I think I say this every time, but time is flying! My next couple of visits will be 2 weeks apart, and then I’m down to one visit per week. How on earth did I get this far along?? Every now and then, I’ll realize that in about 9 weeks or so (if all goes well), I’ll be holding a newborn again. I’m just slightly freaked out. At the same time, I’m really excited about newborn fluff! I can’t wait to share my newbie stash with you guys!
Lily moves more than Abby did, but her movements are smaller. So far. I feel her nearly all the time unless she’s asleep, and I’m so thankful for that. I still tend to forget that I’m pregnant at times, or at least that pregnancy does affect me. Feeling her move is a great reminder that, yes, I need sleep and rest. And water.
Sleeping is getting harder to do. Abby still gets in bed with us at night, which makes sleeping on my side, um, fun. My legs tend to cramp a little when I sleep completely on my side, so we’re trying to get Abby to sleep more in her bed than in ours. Of course, that’s easier said than done.
I have officially gained about 21 pounds so far. I’m still doing well compared to last time, but I have eaten more sweets the past 3 weeks. I’m planning on backing off of sugar and drinking more water. Oh, and not eating so many “snacks” during the day. I’m all for healthy snacks, but brownies are a far cry from that.
Like last time, I really don’t have any major cravings. We’ve been eating pizza at least once a week, so that really helps. I do want more fruit, but nothing ridiculous. Not like the time when I nearly ate an entire jar of pickles! I am still drinking my one cup of coffee a day, too. It helps me be a better Mommy and wife as well as keeps me going. Totally worth it.

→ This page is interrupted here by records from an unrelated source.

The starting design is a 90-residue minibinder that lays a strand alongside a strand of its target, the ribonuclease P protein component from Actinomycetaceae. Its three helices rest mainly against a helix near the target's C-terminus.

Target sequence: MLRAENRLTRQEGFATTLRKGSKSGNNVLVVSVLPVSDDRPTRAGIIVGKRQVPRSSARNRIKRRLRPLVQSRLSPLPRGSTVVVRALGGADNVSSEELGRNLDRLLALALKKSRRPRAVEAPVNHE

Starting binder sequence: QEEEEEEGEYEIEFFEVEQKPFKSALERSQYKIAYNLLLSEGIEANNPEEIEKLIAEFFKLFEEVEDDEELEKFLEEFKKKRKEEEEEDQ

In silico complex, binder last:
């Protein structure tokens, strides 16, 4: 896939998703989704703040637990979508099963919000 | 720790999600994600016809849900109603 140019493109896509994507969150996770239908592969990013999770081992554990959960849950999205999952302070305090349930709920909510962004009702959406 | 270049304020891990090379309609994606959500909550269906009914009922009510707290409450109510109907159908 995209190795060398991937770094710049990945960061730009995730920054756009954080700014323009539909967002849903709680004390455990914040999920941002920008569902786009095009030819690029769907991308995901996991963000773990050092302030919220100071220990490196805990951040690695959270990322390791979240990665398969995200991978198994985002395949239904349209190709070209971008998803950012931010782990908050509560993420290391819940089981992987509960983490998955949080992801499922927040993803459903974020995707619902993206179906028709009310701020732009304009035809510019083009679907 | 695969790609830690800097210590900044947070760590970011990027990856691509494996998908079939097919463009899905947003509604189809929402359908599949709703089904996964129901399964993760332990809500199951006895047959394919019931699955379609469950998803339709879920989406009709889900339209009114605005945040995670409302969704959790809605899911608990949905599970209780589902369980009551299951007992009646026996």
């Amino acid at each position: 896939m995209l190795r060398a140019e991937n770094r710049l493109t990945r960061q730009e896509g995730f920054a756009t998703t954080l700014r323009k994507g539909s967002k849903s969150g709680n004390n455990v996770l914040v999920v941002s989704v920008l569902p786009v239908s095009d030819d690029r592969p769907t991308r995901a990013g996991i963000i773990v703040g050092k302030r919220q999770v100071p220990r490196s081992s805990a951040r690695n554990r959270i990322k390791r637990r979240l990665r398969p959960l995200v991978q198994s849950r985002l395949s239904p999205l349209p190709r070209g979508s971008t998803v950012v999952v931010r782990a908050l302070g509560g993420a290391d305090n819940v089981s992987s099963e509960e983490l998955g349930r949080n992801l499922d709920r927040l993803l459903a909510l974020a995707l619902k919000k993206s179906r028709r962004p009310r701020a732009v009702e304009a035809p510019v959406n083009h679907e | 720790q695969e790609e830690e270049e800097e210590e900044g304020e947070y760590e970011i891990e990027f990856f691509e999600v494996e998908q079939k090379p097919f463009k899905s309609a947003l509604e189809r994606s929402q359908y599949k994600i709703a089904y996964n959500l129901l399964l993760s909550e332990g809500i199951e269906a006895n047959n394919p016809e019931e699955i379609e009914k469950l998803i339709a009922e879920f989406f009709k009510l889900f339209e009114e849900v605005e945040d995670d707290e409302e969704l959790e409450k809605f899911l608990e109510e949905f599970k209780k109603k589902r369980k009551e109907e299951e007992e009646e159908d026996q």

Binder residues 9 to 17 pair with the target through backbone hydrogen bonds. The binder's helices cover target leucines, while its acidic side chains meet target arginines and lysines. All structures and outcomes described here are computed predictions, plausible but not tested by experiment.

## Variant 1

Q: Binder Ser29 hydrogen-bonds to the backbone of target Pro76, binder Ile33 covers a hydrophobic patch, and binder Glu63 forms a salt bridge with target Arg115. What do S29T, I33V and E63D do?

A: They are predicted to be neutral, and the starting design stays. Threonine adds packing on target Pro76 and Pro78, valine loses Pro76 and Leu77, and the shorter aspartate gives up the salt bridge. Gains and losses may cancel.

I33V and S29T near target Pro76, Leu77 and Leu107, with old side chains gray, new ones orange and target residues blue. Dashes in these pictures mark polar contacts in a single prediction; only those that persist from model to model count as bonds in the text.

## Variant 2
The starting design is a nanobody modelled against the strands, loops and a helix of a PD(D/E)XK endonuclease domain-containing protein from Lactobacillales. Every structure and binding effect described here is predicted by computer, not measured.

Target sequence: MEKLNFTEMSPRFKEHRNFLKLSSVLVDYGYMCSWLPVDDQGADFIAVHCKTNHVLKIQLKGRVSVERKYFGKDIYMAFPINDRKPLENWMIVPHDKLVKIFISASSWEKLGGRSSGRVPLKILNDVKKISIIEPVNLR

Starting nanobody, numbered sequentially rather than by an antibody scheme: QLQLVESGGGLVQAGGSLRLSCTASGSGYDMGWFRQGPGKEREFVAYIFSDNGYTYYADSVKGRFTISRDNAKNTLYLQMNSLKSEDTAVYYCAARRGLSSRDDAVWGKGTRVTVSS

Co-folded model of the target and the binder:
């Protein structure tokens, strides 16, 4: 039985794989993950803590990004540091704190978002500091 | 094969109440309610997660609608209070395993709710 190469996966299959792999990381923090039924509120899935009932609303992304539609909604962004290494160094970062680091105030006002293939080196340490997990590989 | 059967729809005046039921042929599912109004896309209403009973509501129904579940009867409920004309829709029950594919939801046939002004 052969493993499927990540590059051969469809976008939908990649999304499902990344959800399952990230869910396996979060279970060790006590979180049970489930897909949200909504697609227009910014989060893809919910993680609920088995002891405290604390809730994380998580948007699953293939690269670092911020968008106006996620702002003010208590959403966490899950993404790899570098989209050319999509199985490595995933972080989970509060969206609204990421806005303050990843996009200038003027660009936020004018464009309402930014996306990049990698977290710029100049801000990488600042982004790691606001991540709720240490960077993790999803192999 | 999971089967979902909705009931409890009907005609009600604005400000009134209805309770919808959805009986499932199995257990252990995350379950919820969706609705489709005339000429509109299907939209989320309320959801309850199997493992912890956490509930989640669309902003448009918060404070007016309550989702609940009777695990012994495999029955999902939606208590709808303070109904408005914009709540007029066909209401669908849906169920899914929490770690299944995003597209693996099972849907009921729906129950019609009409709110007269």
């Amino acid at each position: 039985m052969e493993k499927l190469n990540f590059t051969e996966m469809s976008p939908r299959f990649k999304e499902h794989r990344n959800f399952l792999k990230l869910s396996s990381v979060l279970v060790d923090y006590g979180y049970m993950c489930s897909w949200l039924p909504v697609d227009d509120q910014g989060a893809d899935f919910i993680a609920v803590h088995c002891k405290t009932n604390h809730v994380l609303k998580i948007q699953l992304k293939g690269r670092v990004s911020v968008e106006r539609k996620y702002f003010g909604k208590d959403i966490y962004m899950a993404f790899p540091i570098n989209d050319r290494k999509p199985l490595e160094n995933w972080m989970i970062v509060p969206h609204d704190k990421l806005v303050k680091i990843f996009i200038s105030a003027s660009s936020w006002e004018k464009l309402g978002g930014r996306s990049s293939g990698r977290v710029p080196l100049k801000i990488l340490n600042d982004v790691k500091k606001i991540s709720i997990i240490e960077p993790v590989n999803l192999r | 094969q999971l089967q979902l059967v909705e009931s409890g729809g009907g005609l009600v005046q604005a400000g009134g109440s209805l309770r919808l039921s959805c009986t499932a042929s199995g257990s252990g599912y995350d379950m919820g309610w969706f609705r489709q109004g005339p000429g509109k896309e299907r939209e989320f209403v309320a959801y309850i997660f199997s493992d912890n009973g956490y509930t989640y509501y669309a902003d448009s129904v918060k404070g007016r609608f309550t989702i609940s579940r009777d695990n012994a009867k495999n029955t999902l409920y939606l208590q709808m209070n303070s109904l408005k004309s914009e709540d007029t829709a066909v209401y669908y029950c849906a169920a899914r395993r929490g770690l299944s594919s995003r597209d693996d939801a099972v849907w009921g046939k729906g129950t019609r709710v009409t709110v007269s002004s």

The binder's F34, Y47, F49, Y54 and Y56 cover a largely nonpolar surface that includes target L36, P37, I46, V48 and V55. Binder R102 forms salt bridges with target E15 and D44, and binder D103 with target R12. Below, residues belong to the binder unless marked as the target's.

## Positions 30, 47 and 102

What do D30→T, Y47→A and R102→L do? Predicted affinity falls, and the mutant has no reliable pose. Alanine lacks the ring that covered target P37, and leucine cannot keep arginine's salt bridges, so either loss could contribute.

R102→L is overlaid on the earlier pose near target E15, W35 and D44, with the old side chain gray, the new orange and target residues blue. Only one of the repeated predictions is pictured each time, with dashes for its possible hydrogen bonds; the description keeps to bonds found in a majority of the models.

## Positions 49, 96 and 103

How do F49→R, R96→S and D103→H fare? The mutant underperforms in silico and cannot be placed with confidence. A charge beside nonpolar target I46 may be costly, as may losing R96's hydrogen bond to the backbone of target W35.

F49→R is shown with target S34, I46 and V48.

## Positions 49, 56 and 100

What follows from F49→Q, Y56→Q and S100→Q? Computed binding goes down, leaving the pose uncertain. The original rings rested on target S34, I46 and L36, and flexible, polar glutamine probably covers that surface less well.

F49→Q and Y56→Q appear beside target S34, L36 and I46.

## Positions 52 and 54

I haven’t written my birth plan yet, but I know that I’m going natural this time. I’m still reading Ina May Gaskin’s Guide to Childbirth, and I love what I’m learning. While some of it seems weird to my Christian worldview, there are some great insights into the birth process that I’m just eating up! I’m also talking to a doula whom I know through Melissa. I’m excited to have her on board, especially since the last time I was at this hospital, the environment was very unfriendly towards natural birth (more on that later). For now, it’s enough for me that not only has my mindset towards birth has changed but that how I’m implementing my plan has also changed.
I’ve had a couple of labor/delivery dreams this past week. The first was that Lily was stillborn. I had this same fear with Abby, but this is the first that I’ve dreamed about it. I’m giving it up to God, especially as her arrival draws near and we’re starting to collect things for her. Only He knows the end, and I’m trying to rest in that. The second wasn’t nearly as morbid. I ended up strapped to the hospital bed again with an epidural. Not exactly nightmare-ish, but not pleasant, either. This is why I’m really excited about having a doula this time around. I definitely hope to avoid that situation this time around!